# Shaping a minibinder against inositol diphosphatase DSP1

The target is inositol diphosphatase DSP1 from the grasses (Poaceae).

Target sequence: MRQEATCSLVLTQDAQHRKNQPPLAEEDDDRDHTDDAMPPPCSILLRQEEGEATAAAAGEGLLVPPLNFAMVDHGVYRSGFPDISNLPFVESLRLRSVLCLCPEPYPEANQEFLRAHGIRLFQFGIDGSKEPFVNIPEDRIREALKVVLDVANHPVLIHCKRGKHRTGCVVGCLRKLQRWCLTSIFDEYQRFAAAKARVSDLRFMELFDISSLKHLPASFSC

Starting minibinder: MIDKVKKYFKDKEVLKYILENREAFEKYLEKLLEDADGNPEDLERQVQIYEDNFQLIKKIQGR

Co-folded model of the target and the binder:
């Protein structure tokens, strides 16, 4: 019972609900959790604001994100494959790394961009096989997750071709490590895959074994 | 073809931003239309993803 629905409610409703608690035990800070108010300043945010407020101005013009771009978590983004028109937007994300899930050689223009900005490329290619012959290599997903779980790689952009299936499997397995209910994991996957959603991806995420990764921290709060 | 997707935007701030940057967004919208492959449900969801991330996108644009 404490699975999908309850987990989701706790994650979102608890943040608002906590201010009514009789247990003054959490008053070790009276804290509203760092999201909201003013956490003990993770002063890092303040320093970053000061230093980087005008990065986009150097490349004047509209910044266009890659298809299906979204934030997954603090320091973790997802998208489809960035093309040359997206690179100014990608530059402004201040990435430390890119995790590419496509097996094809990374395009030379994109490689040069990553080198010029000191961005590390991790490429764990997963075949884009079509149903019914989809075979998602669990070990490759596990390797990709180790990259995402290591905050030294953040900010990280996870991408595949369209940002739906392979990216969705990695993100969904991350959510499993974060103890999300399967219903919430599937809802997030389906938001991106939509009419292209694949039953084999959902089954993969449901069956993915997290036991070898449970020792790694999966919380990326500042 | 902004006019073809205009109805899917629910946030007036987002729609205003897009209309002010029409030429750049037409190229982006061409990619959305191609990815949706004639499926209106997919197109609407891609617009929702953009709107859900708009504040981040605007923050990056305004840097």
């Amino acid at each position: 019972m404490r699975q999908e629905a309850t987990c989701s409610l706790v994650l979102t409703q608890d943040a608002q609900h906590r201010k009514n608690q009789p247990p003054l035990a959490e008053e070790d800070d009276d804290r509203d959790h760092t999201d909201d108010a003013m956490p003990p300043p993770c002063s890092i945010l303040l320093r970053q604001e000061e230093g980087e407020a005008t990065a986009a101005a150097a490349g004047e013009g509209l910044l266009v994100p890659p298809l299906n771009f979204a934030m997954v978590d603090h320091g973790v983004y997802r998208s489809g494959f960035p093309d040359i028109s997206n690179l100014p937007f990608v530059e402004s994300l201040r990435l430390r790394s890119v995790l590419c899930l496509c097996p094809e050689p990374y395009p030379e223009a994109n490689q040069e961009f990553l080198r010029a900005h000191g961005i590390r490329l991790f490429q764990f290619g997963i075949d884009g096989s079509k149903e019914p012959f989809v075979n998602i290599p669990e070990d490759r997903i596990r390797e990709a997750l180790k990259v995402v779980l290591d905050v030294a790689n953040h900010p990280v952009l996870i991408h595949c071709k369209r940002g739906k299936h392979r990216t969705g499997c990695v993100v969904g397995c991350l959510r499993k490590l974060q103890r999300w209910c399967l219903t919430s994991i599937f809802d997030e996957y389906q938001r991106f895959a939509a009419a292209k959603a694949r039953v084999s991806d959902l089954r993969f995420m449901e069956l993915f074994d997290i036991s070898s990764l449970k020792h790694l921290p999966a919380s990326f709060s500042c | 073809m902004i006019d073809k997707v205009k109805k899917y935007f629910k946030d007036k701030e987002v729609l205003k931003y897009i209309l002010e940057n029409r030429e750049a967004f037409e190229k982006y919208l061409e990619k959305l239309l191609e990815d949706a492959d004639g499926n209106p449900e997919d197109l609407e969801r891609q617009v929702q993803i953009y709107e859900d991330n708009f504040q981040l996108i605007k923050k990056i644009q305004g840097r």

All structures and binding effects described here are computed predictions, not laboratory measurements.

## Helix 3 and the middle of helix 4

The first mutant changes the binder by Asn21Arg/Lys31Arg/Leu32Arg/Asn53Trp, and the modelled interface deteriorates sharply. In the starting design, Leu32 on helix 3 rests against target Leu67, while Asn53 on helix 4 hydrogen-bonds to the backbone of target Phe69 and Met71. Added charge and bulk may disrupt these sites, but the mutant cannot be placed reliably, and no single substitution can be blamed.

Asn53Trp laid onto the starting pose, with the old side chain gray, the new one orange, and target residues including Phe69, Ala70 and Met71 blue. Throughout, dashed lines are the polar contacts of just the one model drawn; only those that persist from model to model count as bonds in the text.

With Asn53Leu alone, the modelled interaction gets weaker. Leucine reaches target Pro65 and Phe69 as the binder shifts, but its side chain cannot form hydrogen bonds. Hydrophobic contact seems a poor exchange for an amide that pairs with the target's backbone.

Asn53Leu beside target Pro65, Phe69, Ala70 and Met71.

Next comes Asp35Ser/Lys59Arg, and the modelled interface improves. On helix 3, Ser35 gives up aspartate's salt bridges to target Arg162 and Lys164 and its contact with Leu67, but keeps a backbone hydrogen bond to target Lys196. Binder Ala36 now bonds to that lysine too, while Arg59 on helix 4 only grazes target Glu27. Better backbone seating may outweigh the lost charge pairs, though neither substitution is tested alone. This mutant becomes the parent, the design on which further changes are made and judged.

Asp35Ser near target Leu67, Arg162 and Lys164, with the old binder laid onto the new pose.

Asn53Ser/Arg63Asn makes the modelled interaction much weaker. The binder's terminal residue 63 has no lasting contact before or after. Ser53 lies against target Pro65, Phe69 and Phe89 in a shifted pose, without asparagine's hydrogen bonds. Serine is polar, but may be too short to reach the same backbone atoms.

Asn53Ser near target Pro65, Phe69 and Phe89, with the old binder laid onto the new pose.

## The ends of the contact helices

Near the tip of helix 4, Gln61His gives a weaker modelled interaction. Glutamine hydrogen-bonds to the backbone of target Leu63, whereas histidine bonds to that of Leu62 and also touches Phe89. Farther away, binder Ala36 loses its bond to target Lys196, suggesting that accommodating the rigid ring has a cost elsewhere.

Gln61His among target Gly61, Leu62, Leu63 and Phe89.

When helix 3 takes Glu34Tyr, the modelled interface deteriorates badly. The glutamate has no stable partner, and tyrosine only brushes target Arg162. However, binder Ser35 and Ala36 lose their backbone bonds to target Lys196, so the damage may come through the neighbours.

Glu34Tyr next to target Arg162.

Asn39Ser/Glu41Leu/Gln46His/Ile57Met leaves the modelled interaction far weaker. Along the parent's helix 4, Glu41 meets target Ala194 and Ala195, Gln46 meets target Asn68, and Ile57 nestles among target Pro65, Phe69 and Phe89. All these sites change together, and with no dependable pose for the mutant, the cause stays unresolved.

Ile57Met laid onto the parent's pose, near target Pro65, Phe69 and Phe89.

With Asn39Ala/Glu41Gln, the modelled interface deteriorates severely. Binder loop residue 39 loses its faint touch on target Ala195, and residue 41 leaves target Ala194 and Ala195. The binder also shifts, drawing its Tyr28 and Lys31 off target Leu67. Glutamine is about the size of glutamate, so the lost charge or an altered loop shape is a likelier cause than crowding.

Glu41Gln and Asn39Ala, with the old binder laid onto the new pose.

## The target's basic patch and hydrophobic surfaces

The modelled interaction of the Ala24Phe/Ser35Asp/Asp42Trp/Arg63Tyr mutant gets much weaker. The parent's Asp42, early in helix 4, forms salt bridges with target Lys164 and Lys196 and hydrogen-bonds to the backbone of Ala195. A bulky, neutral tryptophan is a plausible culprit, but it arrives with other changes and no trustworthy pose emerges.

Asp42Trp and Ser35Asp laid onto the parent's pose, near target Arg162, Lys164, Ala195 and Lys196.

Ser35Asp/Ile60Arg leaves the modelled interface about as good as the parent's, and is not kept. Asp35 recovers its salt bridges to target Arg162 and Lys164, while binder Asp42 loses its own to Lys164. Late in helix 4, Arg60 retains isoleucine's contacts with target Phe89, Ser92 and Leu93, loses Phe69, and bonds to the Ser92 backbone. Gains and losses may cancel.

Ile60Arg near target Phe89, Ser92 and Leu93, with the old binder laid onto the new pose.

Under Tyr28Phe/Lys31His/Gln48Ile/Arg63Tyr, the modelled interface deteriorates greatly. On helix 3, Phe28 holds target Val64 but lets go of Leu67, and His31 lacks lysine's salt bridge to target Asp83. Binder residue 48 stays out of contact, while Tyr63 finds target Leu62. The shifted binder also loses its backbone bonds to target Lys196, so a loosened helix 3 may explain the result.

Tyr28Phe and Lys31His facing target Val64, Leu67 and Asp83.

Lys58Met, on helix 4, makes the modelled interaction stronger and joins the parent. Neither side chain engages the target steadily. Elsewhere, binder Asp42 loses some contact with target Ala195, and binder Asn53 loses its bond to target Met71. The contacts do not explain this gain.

EXERCISE AIM:
The answer must hold only the lines from the first line of the data through the line bearing "The target is", returned exactly.

EXERCISE SOLUTION:
# Shaping a minibinder against inositol diphosphatase DSP1

The target is inositol diphosphatase DSP1 from the grasses (Poaceae).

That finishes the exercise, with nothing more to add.